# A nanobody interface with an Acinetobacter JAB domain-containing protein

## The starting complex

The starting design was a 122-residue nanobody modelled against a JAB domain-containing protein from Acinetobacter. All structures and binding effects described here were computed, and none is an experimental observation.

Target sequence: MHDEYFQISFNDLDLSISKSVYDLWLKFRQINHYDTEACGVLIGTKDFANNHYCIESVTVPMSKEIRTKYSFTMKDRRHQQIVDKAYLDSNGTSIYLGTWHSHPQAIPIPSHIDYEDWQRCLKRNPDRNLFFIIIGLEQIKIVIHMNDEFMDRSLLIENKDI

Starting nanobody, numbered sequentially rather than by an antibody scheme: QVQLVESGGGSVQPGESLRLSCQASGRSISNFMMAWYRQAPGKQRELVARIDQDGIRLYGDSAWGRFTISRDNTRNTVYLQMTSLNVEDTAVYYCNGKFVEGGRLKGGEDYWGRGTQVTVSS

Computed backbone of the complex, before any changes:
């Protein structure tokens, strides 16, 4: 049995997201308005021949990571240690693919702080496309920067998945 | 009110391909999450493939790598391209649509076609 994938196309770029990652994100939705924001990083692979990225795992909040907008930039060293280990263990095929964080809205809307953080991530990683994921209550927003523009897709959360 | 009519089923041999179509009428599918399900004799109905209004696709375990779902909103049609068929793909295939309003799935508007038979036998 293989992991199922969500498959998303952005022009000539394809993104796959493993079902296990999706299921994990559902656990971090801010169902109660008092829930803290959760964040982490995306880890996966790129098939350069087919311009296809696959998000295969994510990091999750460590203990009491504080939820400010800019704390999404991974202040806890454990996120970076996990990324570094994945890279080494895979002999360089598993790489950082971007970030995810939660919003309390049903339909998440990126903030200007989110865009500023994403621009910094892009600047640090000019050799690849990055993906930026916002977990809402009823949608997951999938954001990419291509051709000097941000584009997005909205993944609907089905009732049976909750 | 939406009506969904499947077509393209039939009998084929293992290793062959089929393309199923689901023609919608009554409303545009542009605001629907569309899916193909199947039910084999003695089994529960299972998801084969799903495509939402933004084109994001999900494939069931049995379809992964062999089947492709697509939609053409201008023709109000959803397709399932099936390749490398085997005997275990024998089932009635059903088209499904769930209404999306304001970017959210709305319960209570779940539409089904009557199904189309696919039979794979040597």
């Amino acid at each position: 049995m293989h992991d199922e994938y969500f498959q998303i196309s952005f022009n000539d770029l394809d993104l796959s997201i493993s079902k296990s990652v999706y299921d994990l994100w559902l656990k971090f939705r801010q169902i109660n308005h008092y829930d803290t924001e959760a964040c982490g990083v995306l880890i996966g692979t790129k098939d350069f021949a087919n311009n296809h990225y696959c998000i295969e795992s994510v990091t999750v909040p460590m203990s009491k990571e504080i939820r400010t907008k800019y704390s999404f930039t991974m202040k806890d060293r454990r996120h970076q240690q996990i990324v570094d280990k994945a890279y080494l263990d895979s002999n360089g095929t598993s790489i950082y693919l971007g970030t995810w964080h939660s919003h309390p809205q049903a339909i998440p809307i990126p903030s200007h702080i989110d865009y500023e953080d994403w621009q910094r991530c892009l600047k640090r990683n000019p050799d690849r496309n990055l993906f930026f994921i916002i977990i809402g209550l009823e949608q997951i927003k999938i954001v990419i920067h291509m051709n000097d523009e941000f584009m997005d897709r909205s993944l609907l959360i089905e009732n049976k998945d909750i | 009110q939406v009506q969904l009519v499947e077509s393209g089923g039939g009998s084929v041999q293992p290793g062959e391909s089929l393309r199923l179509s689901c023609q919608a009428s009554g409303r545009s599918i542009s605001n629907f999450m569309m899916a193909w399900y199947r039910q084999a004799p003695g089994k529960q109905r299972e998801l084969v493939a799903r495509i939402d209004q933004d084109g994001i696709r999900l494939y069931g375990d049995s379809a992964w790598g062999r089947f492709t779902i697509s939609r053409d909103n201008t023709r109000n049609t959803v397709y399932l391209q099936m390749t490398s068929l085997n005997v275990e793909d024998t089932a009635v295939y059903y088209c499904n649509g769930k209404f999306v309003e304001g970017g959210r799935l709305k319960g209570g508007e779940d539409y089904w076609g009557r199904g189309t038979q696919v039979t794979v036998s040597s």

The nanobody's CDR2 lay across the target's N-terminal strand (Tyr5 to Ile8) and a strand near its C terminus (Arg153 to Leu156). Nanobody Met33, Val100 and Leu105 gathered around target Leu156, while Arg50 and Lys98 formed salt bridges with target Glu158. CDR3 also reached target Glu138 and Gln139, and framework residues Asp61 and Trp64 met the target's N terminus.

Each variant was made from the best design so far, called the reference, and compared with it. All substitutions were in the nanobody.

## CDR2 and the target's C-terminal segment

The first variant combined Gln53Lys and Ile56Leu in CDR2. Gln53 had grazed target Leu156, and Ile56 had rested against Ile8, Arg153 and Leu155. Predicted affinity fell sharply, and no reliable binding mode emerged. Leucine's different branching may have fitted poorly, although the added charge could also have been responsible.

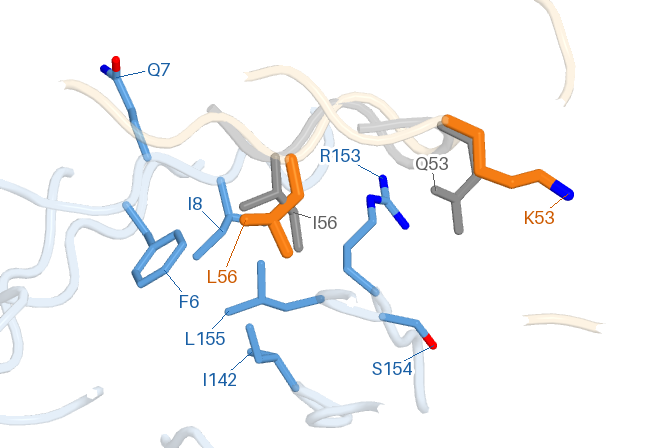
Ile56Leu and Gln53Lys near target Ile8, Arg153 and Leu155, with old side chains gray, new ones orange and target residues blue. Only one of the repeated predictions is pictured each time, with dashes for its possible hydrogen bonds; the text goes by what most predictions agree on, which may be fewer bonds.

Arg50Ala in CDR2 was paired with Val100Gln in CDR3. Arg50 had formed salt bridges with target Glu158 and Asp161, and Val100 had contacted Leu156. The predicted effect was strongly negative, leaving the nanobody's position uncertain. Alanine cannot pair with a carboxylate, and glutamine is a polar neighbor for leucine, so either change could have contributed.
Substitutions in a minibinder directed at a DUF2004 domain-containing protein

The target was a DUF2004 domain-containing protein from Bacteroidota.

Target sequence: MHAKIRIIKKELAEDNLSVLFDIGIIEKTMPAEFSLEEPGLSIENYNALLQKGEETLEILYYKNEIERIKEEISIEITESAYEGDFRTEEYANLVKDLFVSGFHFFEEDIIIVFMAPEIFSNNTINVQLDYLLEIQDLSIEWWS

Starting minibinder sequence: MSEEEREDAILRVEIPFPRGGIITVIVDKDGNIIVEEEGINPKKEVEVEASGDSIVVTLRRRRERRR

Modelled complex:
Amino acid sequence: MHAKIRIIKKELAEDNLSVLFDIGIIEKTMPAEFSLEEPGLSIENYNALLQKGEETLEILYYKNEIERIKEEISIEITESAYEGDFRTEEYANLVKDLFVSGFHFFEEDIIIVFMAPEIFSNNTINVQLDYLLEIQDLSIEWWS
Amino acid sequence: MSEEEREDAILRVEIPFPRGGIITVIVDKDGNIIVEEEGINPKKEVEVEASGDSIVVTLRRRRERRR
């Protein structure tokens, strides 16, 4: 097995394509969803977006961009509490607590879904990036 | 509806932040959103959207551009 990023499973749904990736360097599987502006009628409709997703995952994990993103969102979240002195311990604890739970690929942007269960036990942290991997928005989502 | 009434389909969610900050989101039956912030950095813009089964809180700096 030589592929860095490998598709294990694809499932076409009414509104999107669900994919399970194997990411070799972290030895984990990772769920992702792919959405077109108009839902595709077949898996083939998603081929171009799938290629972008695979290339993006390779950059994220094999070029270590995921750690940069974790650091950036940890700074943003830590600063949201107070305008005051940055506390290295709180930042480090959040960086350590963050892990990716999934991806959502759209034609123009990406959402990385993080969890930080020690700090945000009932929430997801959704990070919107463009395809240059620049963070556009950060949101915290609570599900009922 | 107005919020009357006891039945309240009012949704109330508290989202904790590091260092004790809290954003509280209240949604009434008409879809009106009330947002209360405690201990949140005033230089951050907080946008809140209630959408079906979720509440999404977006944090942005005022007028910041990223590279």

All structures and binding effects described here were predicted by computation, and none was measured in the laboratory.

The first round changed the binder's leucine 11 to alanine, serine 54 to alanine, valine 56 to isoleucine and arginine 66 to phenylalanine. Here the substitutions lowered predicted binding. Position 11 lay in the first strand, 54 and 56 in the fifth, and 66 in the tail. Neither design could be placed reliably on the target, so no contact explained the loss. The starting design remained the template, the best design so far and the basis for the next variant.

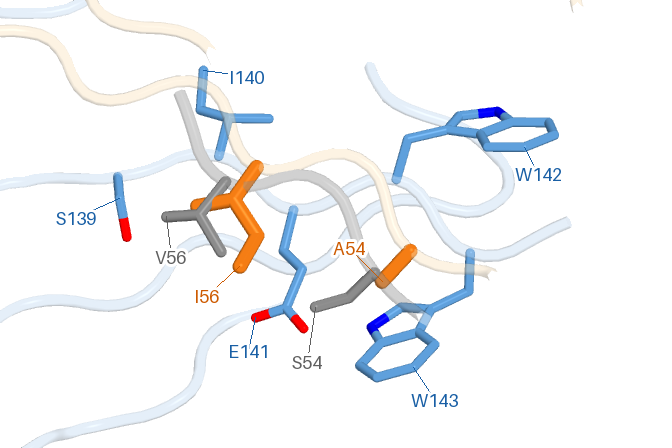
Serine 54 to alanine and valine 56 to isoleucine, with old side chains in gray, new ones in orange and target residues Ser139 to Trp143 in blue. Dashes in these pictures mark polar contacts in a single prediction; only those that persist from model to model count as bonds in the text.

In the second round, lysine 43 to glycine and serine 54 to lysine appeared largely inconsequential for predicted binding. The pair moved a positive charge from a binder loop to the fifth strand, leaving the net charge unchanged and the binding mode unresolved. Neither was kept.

= = =

◆ Assigned task
The range runs from the line above containing "The starting design was" to the line containing "Computed backbone of", inclusive. Restate those lines word for word and no others.

◆ Exercise result
The starting design was a 122-residue nanobody modelled against a JAB domain-containing protein from Acinetobacter. All structures and binding effects described here were computed, and none is an experimental observation.

Target sequence: MHDEYFQISFNDLDLSISKSVYDLWLKFRQINHYDTEACGVLIGTKDFANNHYCIESVTVPMSKEIRTKYSFTMKDRRHQQIVDKAYLDSNGTSIYLGTWHSHPQAIPIPSHIDYEDWQRCLKRNPDRNLFFIIIGLEQIKIVIHMNDEFMDRSLLIENKDI

Starting nanobody, numbered sequentially rather than by an antibody scheme: QVQLVESGGGSVQPGESLRLSCQASGRSISNFMMAWYRQAPGKQRELVARIDQDGIRLYGDSAWGRFTISRDNTRNTVYLQMTSLNVEDTAVYYCNGKFVEGGRLKGGEDYWGRGTQVTVSS

Computed backbone of the complex, before any changes:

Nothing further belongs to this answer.